Lillian and Caleb Reekie

Lillian and Caleb Reekie
Mother and son wanting to make a difference for other families. Please click image above to view further information. PLEASE NOTE: Video bar should show 2 videos with Lillian on them. You may get a pop up of 4 other unrelated videos. Please ignore as the other 2 videos will come back. You can also close the page, then reopen to see if that helps. Videos also posted on Wednesday April 21st.

Thursday, March 25, 2010

PARENTS FEEL ISOLATED AND NOT SUPPORTED BY SCHOOL OR COMMUNITY... WHAT TO DO!

Tonight I'm going to tackle one of the comments made in the survey about a parents biggest frustration. I thought of this comment as I have just been reading my book aloud . I'm recording it to make an audio book. (more about that later) I was feeling for those parents whose comments had touched me as the reality of how things were flooded back to me.

I really felt for this mother and what the family are going through, especially because I could relate so to them.
The mother said ... My biggest frustration is... "The isolation you face within the community- and other professionals intimating you as being a bad parent- that you are abusing your child- demanding that you need to medicate your child...actually SCHOOL IS MY BIGGEST FRUSTRATION... of their complete ignorance and understanding of children with challenging behaviours"

WOW!
Yes I could relate exactly to that, we experienced the exact thing with Caleb. From 2005-2008 Caleb went to 3 schools...3 in 3 years trying to find one that suited or understood him. These schools included both public and private. It didn't matter that we paid big dollars to send him there or that it was a public school, he just didn't cope or was it that they didn't cope! He got "asked to leave" the private school as the principal said "We don't tolerate children like Caleb in our School" and in his next school, a public secondary college, he got suspended so much that it wasn't worth him going back to complete 2008 (you can read about that in The Revolting Child) book.
Yes it is frustrating and yes you do feel isolated and NO ONE ,I mean NO ONE has the right to force you or guilt you or threaten you to medicate your child. This mother is right there is a lot of ignorance and lack of understanding. I am both a teacher and parent of a child that did not fit into the "box" and I implore teachers to please join us in understanding our children. Teachers play such a huge role and can make all the difference to how a child gets through these tough times. (get the 'Revolting Child' book to the teachers at your school)
There is so much that I can comment on and I don't want to write another book here :)....
but what are parents to do. We allowed Caleb to make the decision to leave school at 15 1/2 after we had done lots to help our situation at home, but of course for a younger child that may not be an option (unless you home school- a good option for some). So this mother might ask...what do we do?
I am going to share something that Caleb said when asked a question at a talk we did when we launched the book.
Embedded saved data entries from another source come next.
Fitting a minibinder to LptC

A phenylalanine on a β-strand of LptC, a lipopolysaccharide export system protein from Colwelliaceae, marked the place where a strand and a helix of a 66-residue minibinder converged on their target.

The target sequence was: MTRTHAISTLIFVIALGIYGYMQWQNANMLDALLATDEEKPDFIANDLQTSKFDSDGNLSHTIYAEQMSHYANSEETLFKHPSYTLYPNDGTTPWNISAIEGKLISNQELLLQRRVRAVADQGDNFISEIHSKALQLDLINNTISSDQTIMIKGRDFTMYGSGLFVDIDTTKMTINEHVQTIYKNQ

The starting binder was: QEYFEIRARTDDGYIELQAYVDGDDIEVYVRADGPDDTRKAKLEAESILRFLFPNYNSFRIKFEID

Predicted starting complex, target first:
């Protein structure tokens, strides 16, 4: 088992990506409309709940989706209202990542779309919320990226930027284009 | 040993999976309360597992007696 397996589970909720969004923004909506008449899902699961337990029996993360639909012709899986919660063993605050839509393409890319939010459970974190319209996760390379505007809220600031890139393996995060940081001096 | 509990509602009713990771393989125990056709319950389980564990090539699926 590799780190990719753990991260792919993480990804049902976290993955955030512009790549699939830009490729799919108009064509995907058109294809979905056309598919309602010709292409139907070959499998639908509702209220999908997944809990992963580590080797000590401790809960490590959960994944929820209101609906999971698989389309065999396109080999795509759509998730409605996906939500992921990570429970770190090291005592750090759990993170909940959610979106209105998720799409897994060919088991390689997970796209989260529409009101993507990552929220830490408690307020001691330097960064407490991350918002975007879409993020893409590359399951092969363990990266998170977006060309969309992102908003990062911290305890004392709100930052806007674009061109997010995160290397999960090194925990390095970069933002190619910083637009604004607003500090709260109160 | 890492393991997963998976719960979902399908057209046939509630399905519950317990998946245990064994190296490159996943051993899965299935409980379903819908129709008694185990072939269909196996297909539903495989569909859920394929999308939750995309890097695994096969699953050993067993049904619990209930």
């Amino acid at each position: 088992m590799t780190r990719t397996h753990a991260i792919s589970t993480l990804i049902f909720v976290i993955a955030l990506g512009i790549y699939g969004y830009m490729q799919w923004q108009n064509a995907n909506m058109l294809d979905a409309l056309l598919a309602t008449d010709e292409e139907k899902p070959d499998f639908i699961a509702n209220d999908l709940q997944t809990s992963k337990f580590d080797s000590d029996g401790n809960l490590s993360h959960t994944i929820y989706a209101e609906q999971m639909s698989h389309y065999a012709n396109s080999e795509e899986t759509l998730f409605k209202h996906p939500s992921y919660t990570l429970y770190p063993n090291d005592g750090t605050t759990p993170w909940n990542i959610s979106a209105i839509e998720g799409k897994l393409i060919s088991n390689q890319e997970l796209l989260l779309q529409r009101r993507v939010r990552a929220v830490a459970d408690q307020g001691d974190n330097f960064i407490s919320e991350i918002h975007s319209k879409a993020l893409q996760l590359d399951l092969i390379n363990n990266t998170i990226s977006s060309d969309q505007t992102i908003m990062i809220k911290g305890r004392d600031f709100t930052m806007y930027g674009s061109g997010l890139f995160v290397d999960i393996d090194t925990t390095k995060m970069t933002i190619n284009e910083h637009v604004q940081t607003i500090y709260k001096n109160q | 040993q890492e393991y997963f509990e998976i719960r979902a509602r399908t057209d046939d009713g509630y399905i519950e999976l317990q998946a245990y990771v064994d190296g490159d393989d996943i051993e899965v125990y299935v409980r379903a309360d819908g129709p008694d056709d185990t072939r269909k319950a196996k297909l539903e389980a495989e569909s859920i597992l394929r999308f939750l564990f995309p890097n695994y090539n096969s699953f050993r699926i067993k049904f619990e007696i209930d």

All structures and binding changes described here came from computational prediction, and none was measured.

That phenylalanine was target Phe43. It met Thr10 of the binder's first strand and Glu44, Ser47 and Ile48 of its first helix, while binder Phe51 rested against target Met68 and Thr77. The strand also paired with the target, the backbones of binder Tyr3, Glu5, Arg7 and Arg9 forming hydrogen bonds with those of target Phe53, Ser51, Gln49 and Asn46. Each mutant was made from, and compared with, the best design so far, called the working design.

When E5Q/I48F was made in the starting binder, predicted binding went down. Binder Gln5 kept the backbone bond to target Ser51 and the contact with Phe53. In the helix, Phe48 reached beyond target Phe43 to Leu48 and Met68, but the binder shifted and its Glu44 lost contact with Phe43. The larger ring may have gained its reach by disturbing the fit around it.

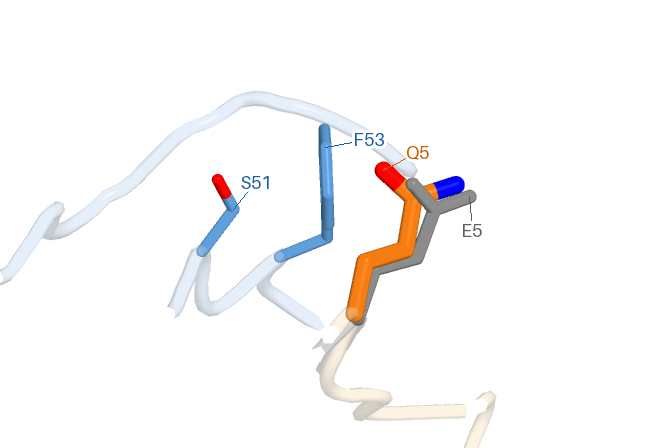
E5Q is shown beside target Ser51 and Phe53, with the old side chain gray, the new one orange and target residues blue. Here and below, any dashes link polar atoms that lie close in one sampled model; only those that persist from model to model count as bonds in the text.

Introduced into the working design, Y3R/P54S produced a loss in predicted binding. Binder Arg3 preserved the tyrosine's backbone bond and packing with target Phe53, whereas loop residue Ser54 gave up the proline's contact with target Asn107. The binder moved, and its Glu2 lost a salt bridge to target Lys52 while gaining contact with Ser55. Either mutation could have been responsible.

He was asked "what made the difference, why did you turn things round?"
I can't quote his exact words but basically he said I wanted to make Mum and Dad proud and be good because they believed in me... I wanted to be the person they knew I could be.
Boy did hat make me teary.
So really my biggest tip here is.....
Ask your child how you can help, what they want, what their goals and aspirations are, what is important to them. Then show them total LOVE AND TOLERANCE, SHOW THEM THAT YOU BELIEVE IN THEM AND TRUST THEM AND YOU ARE ON THEIR SIDE ALWAYS.
Treat them with respect at home, allow them to tell their story and make decisions (according to age), gain their cooperation NOT control. Go and read part 6,7 and 8 of the book where we share all of this with you.
These simple principals along with taking care of the 'physical stuff, like diet, nutrition and a toxin free home' WILL make a difference.
Believe in yourself as a parent and believe in your child... that is the most important thing.
We have a saying here at home.... "What other people think of me is none of my business"
Happy parenting,
Cheers,
Lillian

3 comments:

  1. We chose homeschooling and have been at it for 6 years now. It was a deeply personal and carefully considered decision. It has involved some sacrifices, but the rewards are enormous - the chance to truly share in their living and learning has given us a closeness that is a prize worth the effort.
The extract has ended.